The device was developed and then tested by Amay Bandodkar, a graduate student, and colleagues at the NanoEngineering Department and the Center for Wearable Sensors at the Jacobs School of Engineering at UC San Diego. According to Bandodkar, this sort of sensor could also be used for other purposes such as delivering medicines through the skin or detecting other important metabolites existent in the body.
As of today, the tattoo still cannot provide accurate numerical measures that could allow patients to monitor and manage their own glucose levels; however, this is being advanced by computer and electrical engineers at the Center for Wearable Sensors. “The readout instrument will also eventually have Bluetooth capabilities to send this information directly to the patient’s doctor in real-time or store data in the cloud,” said Bandodkar.
Further, researchers are also interested in making the tattoo last for longer periods without raising its overall costs. “Presently the tattoo sensor can easily survive for a day.

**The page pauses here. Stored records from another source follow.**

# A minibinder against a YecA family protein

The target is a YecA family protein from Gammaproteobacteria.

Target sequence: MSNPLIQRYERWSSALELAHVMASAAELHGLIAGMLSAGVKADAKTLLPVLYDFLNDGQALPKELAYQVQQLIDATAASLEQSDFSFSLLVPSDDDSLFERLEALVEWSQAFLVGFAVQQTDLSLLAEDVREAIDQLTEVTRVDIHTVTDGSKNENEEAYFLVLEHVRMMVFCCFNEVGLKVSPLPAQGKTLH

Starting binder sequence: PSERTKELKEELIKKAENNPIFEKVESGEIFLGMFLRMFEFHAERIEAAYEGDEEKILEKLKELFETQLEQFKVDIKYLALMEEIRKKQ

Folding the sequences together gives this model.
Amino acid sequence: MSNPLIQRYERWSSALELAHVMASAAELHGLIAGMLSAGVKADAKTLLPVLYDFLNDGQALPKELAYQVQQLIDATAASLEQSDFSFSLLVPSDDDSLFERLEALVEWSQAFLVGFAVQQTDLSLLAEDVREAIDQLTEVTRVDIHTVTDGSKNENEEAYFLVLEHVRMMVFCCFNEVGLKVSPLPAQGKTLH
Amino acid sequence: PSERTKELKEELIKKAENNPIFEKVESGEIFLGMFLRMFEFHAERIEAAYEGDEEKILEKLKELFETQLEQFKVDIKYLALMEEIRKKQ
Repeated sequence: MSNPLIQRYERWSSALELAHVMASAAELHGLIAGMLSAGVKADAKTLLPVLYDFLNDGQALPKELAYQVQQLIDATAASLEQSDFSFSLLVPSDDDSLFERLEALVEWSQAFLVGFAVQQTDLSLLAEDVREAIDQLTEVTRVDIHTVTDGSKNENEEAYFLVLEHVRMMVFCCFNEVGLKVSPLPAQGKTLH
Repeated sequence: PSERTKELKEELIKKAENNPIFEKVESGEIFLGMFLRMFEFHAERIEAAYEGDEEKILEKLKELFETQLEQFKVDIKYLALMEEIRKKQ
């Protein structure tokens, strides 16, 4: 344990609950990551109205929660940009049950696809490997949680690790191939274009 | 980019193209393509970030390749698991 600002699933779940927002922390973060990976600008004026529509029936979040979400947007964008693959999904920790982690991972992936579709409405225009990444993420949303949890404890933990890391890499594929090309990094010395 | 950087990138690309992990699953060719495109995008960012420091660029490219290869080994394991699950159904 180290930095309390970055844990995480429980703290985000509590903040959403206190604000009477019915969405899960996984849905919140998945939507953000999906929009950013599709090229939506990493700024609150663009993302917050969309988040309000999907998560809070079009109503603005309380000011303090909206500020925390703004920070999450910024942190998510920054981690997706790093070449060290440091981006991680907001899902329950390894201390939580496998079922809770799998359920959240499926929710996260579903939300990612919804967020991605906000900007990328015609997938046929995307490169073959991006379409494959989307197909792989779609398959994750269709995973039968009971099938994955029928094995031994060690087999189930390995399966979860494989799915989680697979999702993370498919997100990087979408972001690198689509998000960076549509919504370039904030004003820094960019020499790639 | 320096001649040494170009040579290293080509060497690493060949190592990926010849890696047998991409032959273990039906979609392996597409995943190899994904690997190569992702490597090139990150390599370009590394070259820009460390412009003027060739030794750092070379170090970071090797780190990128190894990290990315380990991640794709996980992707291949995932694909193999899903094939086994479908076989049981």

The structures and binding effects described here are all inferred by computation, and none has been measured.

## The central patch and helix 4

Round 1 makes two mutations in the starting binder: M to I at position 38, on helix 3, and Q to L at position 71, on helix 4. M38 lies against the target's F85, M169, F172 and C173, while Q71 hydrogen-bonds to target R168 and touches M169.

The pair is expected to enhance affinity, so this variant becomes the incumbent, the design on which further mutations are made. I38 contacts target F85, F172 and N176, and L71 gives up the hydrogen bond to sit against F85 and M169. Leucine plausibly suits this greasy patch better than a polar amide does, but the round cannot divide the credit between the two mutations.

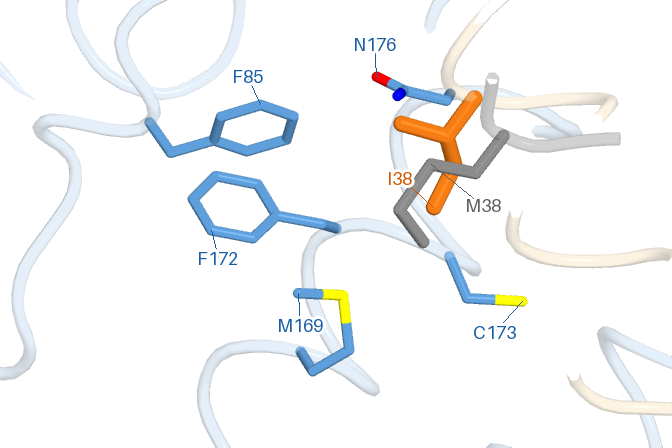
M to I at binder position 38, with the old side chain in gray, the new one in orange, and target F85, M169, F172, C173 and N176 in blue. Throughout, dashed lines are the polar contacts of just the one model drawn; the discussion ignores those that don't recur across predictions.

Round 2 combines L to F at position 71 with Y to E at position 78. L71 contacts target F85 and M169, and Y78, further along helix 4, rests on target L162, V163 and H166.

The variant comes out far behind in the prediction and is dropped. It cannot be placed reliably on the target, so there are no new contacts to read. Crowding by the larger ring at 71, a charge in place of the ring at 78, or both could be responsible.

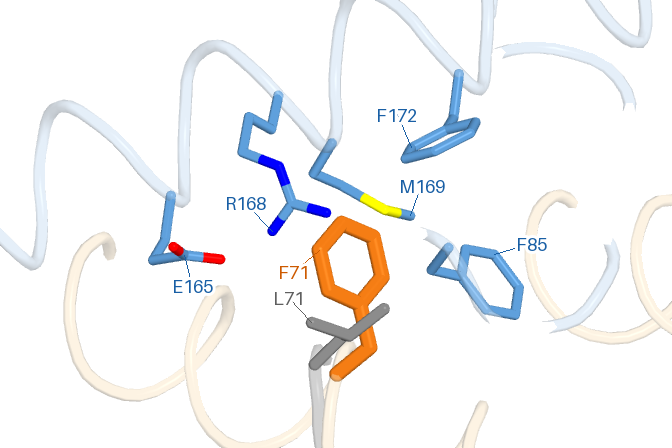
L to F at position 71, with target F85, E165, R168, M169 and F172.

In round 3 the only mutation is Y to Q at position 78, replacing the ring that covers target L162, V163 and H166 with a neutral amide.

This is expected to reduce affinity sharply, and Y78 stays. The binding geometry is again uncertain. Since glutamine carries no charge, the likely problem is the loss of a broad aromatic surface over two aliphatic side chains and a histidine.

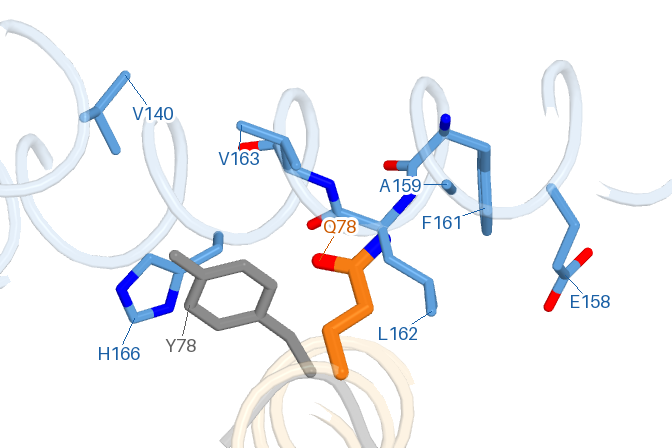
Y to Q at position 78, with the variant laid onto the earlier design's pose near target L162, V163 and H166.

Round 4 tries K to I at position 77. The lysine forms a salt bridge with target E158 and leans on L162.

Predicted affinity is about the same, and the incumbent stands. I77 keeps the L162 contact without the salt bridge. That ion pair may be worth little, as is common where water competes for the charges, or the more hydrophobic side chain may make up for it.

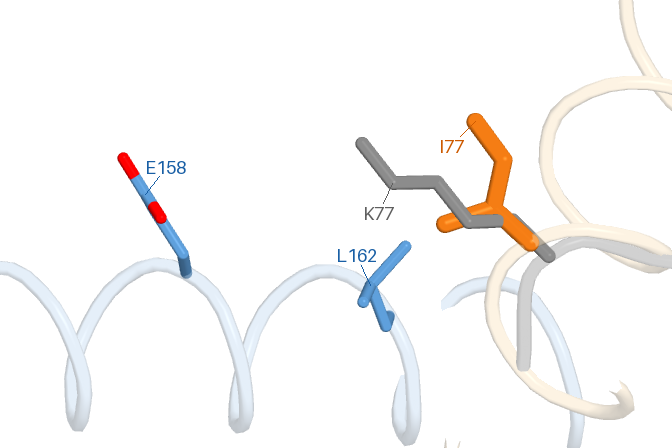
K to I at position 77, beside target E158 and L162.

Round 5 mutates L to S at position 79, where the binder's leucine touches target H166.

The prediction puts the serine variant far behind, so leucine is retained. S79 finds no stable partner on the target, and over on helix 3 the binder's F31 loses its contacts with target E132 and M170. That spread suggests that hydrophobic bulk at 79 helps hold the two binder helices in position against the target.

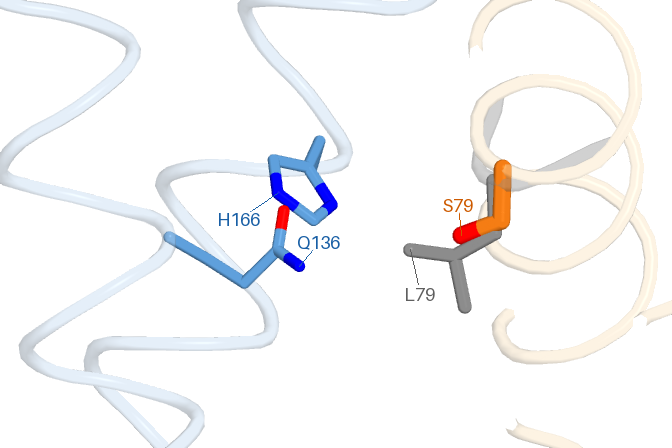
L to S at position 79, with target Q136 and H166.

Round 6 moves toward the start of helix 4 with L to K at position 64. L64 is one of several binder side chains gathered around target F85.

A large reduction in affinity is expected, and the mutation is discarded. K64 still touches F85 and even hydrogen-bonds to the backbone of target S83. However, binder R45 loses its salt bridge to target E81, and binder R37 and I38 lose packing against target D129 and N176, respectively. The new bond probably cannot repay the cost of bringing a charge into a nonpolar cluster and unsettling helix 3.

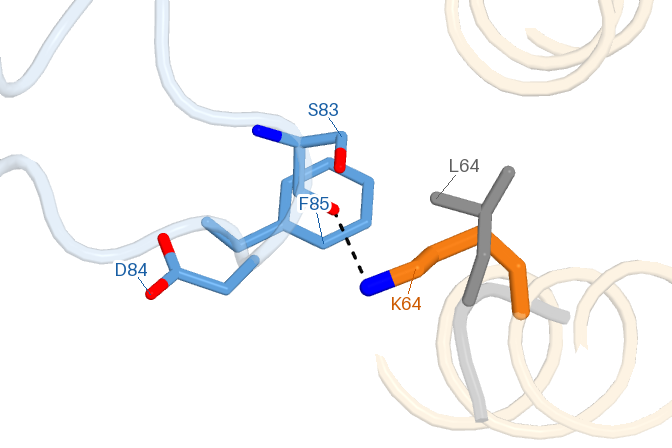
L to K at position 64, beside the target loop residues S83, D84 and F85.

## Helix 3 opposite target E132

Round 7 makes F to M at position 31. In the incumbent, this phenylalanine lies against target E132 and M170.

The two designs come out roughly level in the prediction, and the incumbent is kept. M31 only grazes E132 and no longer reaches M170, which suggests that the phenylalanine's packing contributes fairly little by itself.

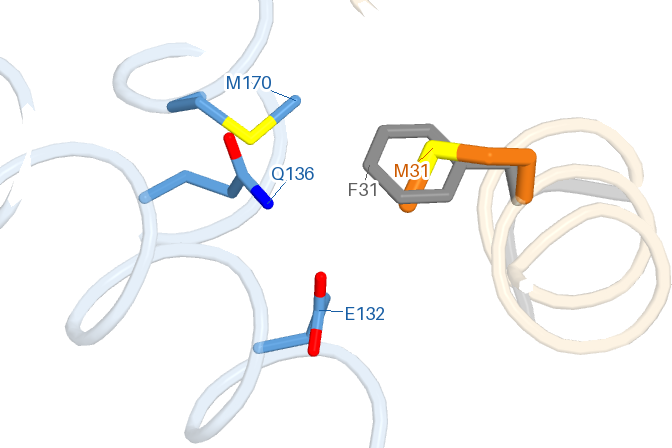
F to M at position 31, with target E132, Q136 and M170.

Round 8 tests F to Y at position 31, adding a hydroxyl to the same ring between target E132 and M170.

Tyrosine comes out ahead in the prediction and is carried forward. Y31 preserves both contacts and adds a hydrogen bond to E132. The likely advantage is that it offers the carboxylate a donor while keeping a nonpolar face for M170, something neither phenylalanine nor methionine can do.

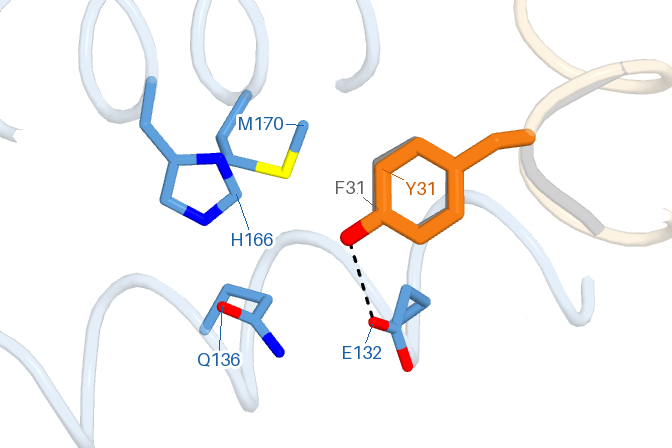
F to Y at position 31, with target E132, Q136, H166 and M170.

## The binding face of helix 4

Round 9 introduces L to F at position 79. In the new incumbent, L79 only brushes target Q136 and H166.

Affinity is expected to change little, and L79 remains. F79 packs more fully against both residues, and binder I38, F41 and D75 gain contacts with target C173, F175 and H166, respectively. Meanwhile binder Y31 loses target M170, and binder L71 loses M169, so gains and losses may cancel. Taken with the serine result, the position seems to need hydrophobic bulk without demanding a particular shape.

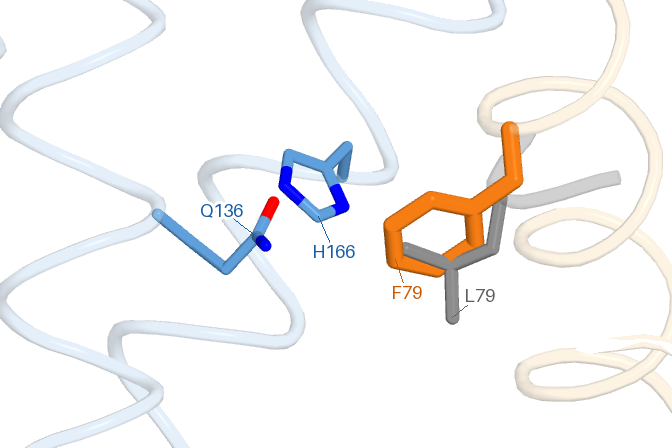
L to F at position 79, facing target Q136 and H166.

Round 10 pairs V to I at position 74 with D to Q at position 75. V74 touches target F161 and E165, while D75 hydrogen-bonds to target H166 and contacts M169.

These are extremely inexpensive–a few cents–and hence can be replaced without much financial burden on the patient,” he said.
This approach would allow researchers to collect data that would prove essential for research, could be crucial for more effective prevention and, at the same time, offers a more comfortable procedure for diabetic patients monitor their condition. The device works with a really mild electrical current that is discharged into the skin for about 10 minutes forcing sodium ions existing in the fluid between skin cells to move toward the tattoo’s electrodes; this allows to calculate the overall levels of glucose.
“The concentration of glucose extracted by the non-invasive tattoo device is almost hundred times lower than the corresponding level in the human blood. Thus we had to develop a highly sensitive glucose sensor that could detect such low levels of glucose with high selectivity,” Bandodkar noted.